Task data Start Marker

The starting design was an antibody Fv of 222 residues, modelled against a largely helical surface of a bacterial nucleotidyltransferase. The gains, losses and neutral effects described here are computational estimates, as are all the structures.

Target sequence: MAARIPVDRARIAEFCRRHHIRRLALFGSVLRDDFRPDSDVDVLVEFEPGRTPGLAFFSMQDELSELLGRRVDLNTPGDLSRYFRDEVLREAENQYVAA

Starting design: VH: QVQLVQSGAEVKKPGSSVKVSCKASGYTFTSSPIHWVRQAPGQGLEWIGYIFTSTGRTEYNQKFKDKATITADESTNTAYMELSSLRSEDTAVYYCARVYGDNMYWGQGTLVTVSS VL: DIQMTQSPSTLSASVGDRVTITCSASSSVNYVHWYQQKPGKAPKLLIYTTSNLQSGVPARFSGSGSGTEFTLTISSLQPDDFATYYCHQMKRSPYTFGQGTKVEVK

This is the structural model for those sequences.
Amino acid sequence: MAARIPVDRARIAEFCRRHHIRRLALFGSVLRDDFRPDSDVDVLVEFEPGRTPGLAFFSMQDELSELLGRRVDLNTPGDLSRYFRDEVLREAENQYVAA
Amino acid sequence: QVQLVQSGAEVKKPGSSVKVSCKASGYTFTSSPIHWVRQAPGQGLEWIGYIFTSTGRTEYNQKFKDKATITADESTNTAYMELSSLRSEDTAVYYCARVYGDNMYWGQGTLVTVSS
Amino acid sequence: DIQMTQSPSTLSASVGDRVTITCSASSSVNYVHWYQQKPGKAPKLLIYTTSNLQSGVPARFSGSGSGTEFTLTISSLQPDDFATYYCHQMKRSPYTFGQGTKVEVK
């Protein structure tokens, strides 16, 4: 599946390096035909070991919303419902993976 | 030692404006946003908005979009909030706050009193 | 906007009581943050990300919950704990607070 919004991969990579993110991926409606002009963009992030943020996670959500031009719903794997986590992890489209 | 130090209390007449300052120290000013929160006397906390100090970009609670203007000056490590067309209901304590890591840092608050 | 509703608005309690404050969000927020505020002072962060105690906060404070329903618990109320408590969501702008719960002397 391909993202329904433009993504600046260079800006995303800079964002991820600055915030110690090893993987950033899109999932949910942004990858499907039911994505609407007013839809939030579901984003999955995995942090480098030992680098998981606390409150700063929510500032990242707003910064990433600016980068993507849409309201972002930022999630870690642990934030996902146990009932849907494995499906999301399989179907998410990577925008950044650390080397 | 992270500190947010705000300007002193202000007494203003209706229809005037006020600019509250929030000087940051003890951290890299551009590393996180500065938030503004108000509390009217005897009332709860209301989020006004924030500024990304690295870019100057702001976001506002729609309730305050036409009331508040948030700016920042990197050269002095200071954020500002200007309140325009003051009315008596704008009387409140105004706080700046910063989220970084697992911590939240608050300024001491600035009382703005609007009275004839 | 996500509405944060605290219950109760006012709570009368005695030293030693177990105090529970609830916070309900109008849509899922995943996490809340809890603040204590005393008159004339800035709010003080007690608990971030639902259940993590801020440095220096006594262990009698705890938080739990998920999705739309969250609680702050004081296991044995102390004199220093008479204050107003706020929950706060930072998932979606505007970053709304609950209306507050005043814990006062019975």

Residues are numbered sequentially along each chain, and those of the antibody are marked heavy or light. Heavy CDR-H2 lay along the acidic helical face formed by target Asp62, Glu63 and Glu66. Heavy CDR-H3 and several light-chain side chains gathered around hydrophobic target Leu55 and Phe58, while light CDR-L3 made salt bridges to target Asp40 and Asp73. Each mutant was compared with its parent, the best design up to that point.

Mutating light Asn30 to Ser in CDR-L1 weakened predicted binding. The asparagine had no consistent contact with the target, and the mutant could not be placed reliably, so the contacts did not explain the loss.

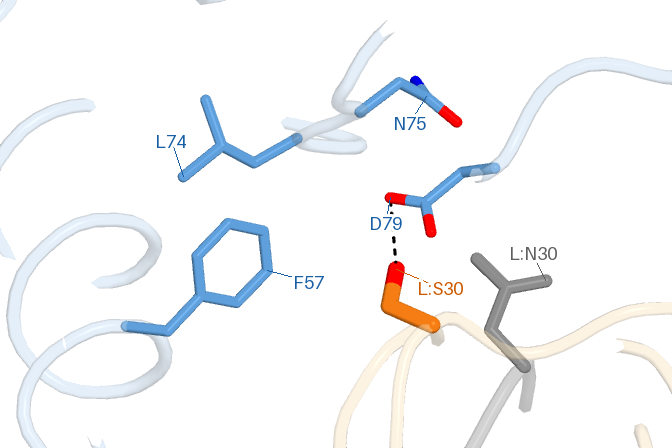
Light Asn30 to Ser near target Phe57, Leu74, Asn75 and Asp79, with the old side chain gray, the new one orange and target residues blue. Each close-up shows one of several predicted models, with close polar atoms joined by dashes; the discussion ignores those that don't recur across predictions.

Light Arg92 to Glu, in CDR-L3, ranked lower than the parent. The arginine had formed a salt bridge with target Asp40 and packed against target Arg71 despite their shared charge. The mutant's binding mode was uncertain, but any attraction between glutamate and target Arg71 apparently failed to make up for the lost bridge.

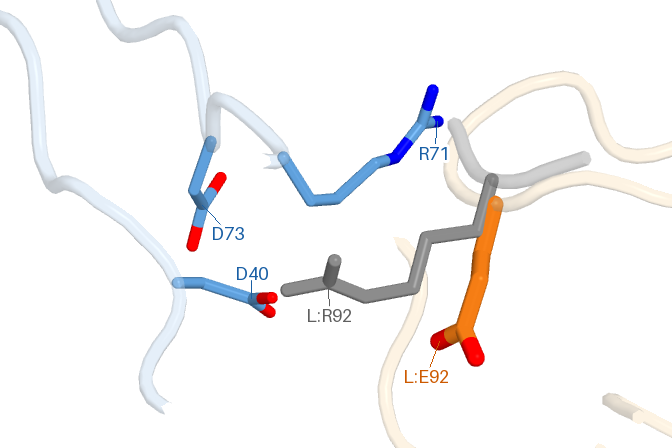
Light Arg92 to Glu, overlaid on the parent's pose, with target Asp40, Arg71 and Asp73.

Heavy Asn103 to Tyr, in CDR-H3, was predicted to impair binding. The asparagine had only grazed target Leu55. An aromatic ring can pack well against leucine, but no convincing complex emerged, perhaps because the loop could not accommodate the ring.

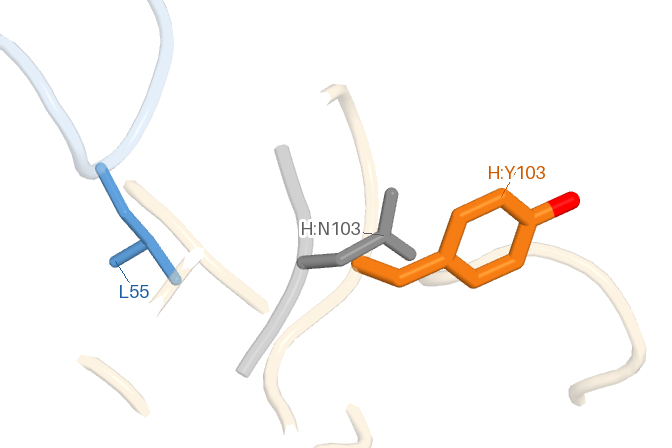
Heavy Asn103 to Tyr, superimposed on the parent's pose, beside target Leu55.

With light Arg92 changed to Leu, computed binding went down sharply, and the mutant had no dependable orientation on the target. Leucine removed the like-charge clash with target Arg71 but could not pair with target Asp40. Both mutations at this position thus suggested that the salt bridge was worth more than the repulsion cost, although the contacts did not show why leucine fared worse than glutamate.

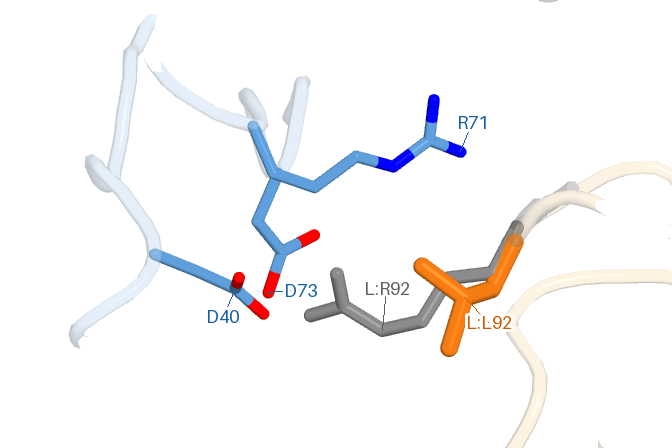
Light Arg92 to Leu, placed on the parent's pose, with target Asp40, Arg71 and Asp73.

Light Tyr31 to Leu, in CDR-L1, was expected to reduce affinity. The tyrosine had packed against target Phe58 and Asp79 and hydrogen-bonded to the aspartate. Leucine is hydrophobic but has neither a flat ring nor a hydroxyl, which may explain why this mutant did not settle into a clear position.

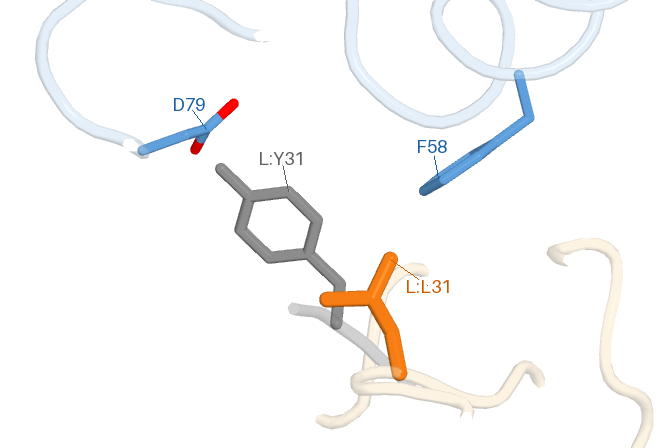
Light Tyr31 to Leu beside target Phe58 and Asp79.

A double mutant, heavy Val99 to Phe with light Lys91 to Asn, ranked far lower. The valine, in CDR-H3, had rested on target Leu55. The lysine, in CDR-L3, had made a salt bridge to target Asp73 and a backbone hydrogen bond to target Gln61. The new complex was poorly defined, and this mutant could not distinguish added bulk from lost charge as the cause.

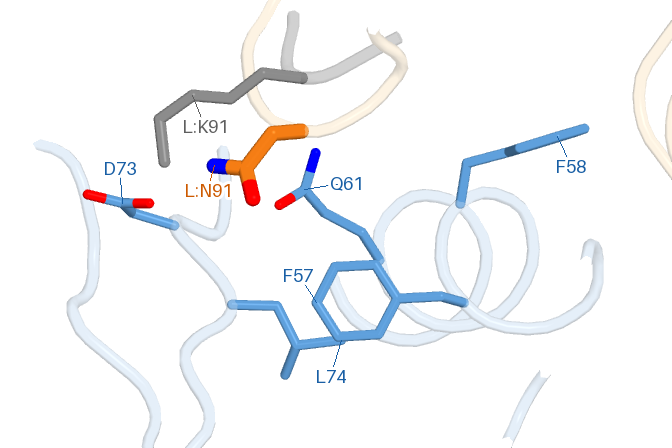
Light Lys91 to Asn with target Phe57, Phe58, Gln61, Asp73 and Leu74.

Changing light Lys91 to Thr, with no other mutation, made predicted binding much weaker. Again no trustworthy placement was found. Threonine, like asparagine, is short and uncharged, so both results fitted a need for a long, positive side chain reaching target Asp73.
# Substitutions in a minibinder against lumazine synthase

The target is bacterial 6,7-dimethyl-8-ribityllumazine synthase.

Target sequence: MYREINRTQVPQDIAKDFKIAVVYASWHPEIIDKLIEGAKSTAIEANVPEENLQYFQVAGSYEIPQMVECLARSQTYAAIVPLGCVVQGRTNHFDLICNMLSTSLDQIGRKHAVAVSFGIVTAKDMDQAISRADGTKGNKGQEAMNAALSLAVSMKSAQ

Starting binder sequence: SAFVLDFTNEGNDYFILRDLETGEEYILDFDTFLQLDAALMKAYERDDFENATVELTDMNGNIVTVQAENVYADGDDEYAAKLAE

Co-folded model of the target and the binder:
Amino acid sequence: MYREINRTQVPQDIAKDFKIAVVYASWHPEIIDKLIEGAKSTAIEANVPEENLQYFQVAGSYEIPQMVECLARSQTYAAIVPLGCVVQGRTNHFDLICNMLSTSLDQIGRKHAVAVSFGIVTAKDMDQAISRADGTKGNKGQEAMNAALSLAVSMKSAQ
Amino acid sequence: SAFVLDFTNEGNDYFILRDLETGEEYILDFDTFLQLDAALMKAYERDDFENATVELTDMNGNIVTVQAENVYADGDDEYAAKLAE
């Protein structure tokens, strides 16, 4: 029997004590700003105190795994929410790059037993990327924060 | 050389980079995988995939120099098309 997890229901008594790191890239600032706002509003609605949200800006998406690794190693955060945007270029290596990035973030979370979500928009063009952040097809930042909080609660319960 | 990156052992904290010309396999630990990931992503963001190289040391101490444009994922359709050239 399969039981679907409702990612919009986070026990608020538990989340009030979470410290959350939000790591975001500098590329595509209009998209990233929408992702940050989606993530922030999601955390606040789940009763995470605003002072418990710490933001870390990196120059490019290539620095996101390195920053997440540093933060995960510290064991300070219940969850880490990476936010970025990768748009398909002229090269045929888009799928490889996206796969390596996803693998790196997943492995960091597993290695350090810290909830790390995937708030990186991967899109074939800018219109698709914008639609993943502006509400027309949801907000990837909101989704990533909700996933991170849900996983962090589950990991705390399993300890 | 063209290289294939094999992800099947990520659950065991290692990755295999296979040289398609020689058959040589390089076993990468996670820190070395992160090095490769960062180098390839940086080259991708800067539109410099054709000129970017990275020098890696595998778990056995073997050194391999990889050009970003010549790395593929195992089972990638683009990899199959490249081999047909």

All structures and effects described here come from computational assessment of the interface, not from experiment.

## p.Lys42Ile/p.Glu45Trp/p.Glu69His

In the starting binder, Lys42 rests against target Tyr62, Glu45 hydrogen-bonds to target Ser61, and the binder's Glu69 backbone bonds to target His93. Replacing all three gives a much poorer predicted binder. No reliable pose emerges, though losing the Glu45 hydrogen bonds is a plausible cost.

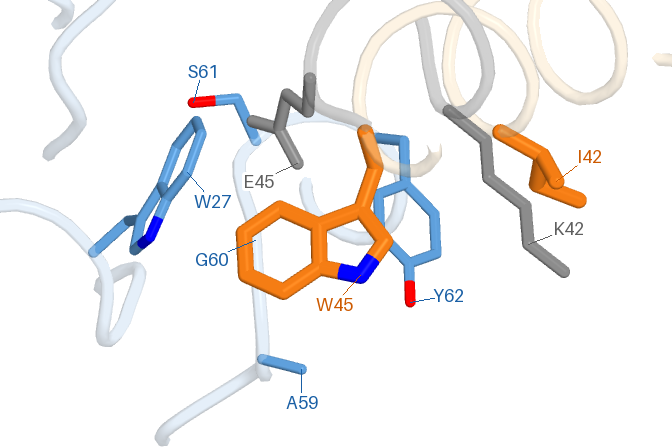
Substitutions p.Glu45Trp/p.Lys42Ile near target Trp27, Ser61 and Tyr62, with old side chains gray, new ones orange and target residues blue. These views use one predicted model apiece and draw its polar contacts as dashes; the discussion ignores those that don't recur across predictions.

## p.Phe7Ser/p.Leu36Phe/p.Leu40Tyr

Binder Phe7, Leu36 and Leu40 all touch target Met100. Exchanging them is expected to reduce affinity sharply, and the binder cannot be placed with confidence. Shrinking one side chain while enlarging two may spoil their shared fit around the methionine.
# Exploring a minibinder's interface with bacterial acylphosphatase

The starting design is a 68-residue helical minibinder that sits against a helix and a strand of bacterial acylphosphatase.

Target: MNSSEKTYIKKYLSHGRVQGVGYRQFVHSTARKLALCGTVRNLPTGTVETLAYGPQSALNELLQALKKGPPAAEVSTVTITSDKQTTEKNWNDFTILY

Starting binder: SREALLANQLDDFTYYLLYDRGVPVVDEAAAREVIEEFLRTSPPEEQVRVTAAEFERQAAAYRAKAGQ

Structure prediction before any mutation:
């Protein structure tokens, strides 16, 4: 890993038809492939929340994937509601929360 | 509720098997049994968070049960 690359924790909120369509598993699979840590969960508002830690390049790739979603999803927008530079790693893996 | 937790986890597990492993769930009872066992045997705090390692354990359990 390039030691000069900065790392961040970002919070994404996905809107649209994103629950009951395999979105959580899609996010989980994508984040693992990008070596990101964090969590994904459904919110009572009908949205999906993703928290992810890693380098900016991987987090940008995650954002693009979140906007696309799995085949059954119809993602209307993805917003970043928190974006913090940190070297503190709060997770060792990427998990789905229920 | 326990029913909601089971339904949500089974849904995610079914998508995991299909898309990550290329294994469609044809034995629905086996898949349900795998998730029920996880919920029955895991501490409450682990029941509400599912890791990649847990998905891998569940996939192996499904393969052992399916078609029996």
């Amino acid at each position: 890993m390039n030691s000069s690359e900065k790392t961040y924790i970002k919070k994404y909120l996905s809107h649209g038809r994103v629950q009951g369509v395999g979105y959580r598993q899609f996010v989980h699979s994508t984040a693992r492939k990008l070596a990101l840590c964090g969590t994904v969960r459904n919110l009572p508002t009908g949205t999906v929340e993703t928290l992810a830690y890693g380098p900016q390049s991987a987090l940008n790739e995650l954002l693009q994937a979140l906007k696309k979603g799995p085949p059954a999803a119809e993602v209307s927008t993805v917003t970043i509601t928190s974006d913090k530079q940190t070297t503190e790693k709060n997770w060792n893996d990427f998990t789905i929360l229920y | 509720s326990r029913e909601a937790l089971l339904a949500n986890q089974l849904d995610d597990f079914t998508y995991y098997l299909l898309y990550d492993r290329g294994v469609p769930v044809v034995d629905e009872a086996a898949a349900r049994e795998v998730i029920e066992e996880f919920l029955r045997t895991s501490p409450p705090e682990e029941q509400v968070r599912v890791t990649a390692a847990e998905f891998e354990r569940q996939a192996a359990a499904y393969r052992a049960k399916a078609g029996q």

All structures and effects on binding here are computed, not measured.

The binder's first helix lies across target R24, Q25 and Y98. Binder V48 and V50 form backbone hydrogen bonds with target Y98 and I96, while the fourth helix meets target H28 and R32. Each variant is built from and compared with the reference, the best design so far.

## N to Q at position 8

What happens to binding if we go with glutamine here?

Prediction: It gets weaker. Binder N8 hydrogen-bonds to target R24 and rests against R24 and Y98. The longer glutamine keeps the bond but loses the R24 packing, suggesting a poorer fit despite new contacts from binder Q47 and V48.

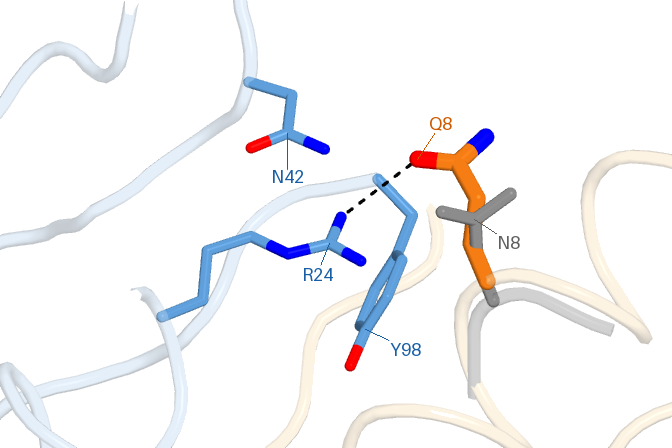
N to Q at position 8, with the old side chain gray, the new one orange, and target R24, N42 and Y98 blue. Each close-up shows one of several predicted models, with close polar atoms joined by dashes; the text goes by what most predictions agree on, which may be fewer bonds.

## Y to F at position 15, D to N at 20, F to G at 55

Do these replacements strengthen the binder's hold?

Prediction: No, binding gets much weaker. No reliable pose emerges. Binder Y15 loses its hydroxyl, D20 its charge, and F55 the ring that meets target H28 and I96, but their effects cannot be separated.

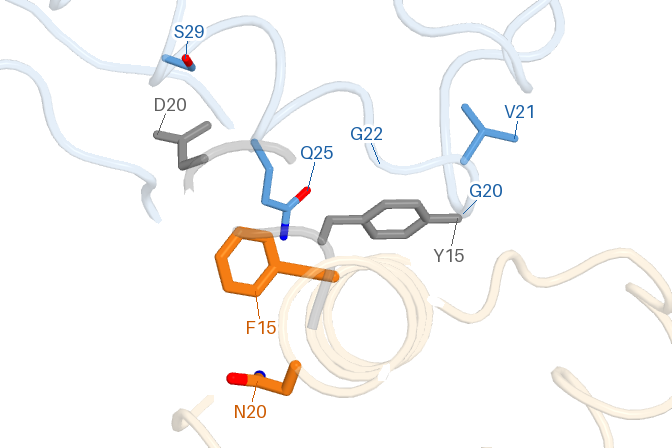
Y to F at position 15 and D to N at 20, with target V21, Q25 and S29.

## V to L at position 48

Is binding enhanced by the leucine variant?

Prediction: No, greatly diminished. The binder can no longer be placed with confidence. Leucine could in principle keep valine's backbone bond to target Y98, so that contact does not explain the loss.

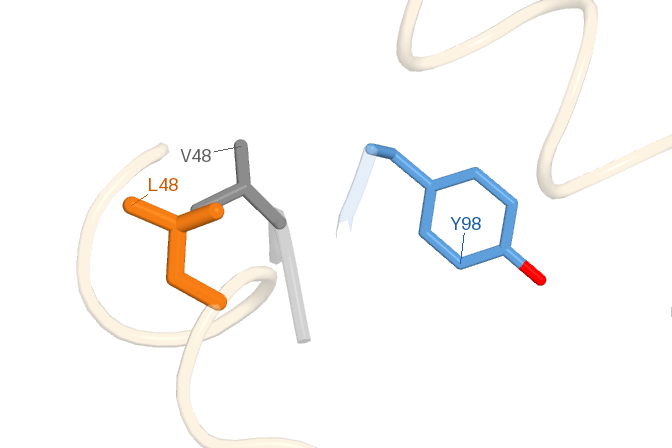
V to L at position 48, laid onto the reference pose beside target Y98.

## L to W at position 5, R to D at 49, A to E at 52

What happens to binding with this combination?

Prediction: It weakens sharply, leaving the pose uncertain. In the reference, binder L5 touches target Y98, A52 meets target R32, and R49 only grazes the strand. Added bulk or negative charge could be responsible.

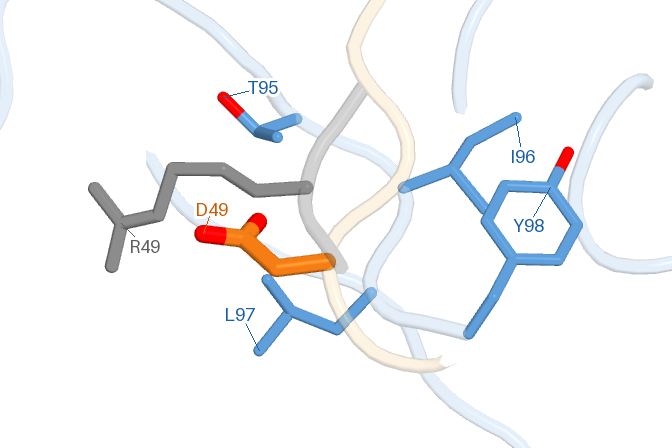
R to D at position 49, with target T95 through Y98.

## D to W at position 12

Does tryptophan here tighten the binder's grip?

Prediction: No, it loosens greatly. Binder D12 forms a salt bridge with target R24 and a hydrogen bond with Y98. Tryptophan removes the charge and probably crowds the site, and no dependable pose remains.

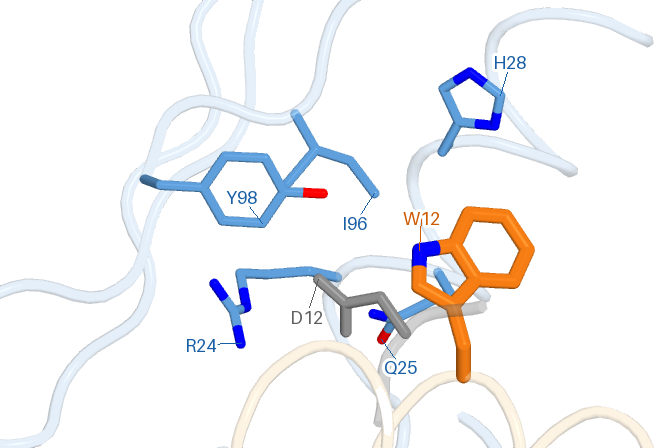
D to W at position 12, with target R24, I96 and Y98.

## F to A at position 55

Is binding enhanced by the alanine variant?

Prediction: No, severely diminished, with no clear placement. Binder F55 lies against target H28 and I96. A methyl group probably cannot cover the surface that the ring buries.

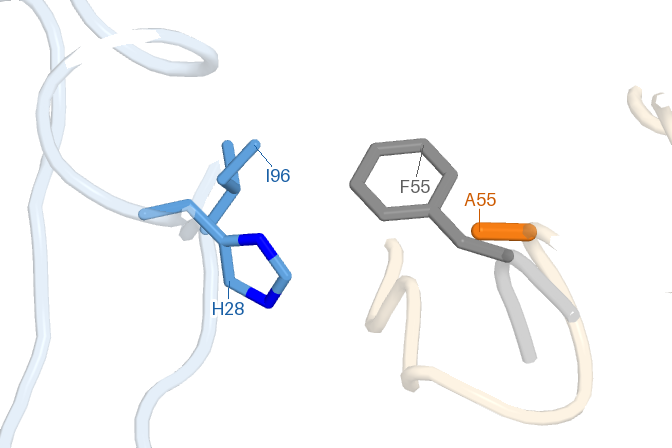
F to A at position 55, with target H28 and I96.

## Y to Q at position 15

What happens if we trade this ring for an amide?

Task data End Marker

**Problem description**
Repeat, word for word, the lines of the material above from the one holding "Mutating light Asn30" through the one holding "Light Arg92 to Glu, overlaid". Leave out pictures.

**Response to the exercise**
Mutating light Asn30 to Ser in CDR-L1 weakened predicted binding. The asparagine had no consistent contact with the target, and the mutant could not be placed reliably, so the contacts did not explain the loss.

Light Asn30 to Ser near target Phe57, Leu74, Asn75 and Asp79, with the old side chain gray, the new one orange and target residues blue. Each close-up shows one of several predicted models, with close polar atoms joined by dashes; the discussion ignores those that don't recur across predictions.

Light Arg92 to Glu, in CDR-L3, ranked lower than the parent. The arginine had formed a salt bridge with target Asp40 and packed against target Arg71 despite their shared charge. The mutant's binding mode was uncertain, but any attraction between glutamate and target Arg71 apparently failed to make up for the lost bridge.

Light Arg92 to Glu, overlaid on the parent's pose, with target Asp40, Arg71 and Asp73.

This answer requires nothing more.